The mobile phase was acetonitrile-distilled water (38: 62, v/v) containing 0.2 % (v/v) acetic acid. HPLC apparatus was isocratic a condition at a flow rate 1 ml/min and UV detector was set at 310 nm. MDA peaks were determined according to its retention time and confirmed by spiking with added exogenous standard. Concentrations of MDA were calculated from standard curve prepared from 1,1,3,3 tetraethoxypropane and expressed as nmol/ml for the plasma and nmol/mg protein for the tissues 2,5.

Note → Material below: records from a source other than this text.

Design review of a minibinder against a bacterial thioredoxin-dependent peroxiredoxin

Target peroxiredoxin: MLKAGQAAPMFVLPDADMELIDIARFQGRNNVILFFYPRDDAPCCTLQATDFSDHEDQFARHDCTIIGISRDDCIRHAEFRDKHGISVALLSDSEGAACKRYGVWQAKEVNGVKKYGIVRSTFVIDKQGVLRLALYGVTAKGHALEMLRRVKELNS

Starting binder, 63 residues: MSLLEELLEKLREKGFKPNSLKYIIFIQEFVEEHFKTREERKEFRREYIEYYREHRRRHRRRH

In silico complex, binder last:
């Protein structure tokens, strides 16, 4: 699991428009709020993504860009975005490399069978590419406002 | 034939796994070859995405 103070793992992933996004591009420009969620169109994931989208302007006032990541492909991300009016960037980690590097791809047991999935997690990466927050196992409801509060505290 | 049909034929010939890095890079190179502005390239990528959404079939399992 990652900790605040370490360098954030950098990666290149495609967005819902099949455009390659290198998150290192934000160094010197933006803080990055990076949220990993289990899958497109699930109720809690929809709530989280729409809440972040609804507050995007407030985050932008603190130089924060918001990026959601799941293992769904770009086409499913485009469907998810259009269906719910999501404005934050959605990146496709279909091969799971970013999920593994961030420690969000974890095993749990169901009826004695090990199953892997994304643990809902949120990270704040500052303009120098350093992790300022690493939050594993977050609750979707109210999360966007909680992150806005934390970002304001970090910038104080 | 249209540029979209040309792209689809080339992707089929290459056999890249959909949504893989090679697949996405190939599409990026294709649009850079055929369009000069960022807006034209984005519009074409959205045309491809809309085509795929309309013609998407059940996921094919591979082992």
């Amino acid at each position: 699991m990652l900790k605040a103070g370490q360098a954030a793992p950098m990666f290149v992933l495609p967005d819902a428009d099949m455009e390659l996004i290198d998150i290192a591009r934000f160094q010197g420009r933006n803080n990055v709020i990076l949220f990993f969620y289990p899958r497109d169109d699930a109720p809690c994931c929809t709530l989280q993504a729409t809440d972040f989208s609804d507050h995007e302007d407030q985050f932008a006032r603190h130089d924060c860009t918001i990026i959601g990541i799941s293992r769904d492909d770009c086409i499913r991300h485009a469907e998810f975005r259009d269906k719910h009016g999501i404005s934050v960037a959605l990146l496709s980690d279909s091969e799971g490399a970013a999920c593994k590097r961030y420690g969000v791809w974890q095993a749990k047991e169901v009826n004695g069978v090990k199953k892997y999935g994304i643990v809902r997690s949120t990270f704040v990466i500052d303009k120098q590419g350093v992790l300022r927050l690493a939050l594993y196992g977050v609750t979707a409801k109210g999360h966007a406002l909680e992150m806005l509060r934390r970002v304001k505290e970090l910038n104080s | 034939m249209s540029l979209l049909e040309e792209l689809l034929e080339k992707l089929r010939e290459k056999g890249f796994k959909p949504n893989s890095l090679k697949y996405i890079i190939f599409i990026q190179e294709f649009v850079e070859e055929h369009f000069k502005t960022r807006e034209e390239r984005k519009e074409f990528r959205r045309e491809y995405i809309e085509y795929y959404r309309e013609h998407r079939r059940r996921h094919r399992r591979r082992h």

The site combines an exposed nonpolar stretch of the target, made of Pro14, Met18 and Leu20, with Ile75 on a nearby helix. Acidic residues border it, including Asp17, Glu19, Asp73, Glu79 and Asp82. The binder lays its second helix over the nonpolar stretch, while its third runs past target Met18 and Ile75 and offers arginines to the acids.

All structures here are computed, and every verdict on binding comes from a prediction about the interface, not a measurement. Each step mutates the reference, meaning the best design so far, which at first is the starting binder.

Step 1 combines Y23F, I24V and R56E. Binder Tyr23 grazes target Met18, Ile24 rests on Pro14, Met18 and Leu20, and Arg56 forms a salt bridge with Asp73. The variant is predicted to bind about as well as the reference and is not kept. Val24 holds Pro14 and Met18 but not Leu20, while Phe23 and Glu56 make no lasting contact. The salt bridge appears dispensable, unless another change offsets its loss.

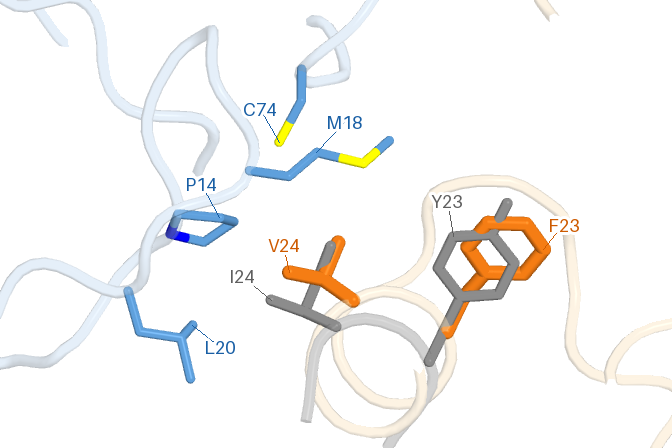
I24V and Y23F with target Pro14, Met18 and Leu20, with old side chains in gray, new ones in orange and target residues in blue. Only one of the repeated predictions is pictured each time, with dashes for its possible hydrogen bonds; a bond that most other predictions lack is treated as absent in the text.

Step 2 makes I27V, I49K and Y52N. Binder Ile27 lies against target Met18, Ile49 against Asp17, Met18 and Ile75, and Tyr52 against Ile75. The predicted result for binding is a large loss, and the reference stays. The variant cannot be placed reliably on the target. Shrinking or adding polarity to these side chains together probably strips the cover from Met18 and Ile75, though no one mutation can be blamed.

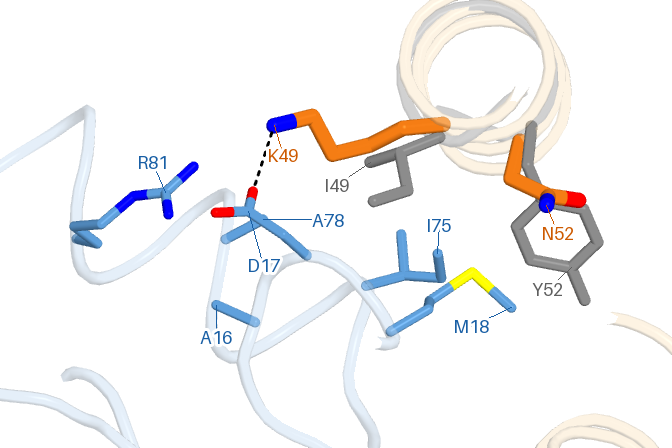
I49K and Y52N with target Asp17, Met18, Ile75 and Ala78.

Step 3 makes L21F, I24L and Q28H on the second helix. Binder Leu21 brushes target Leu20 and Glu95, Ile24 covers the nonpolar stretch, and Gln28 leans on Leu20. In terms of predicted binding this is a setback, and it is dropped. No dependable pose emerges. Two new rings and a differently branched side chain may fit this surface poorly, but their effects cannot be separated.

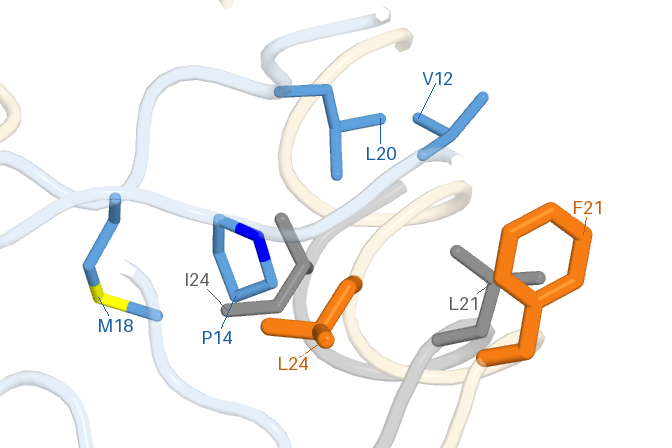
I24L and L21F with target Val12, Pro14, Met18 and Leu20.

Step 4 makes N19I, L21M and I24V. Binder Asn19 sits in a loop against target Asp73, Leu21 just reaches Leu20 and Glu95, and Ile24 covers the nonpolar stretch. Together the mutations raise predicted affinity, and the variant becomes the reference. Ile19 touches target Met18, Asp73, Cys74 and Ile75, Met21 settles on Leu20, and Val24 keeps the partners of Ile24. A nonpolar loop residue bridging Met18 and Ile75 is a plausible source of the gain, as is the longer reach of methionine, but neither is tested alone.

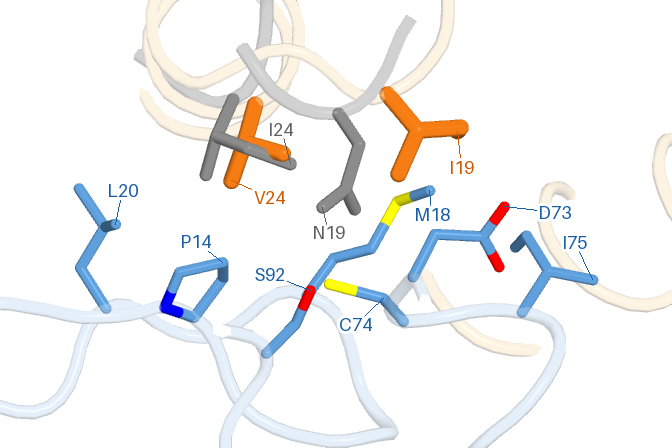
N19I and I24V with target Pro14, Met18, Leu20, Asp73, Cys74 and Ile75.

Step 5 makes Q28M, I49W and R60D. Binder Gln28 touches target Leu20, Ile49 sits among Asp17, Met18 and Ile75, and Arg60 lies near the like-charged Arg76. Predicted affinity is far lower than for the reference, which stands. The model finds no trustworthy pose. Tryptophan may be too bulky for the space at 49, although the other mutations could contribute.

Thiobarbituric acid method:
Plasma TBA:
MDA level of the plasma was measured by the following procedure according to Tomotsu et al. 0.5 plasma was shaken with 2.5 ml of 20% trichloroacetic acid (TCA) in a 10 ml centrifuge tube. 1ml of 0.6 % TBA was added to the mixture, shaken, and warmed for 30 min in a boiling water bath followed by rapid cooling. Then it was shaken into a 4 ml of nbutyl- alcohol layer in a separation tube and MDA content in the plasma was determined from the absorbance at 535 and 520 nm by spectrophotometer against butanol. The standards of 5, 10, 20 nmol/ml TEP were used. The results were expressed as nmol/ml plasma 13.
Tissue TBA:
The level of MDA was determined in the tissue samples homogenized in a ratio of 1/10 in 1.15 % (w/v) cold KCl solution, by the aid of TBA method reported by Uchiyama and Mihara 14. The results were evaluated from the standard curve (2.5, 5, 10, 20 nmol/ml) and expressed as nmol/mg protein.
Statistical analysis:
Statistical analyses were performed using a software program (SPSS 11.5 for windows, Chicago, IL, USA). Plasma and tissue MDA levels of HPLC and TBA methods were compared by Mann-Whitney U test. For tests of significance a p value of less than 0.05 was considered to be significant. The results were presented as mean ±SD.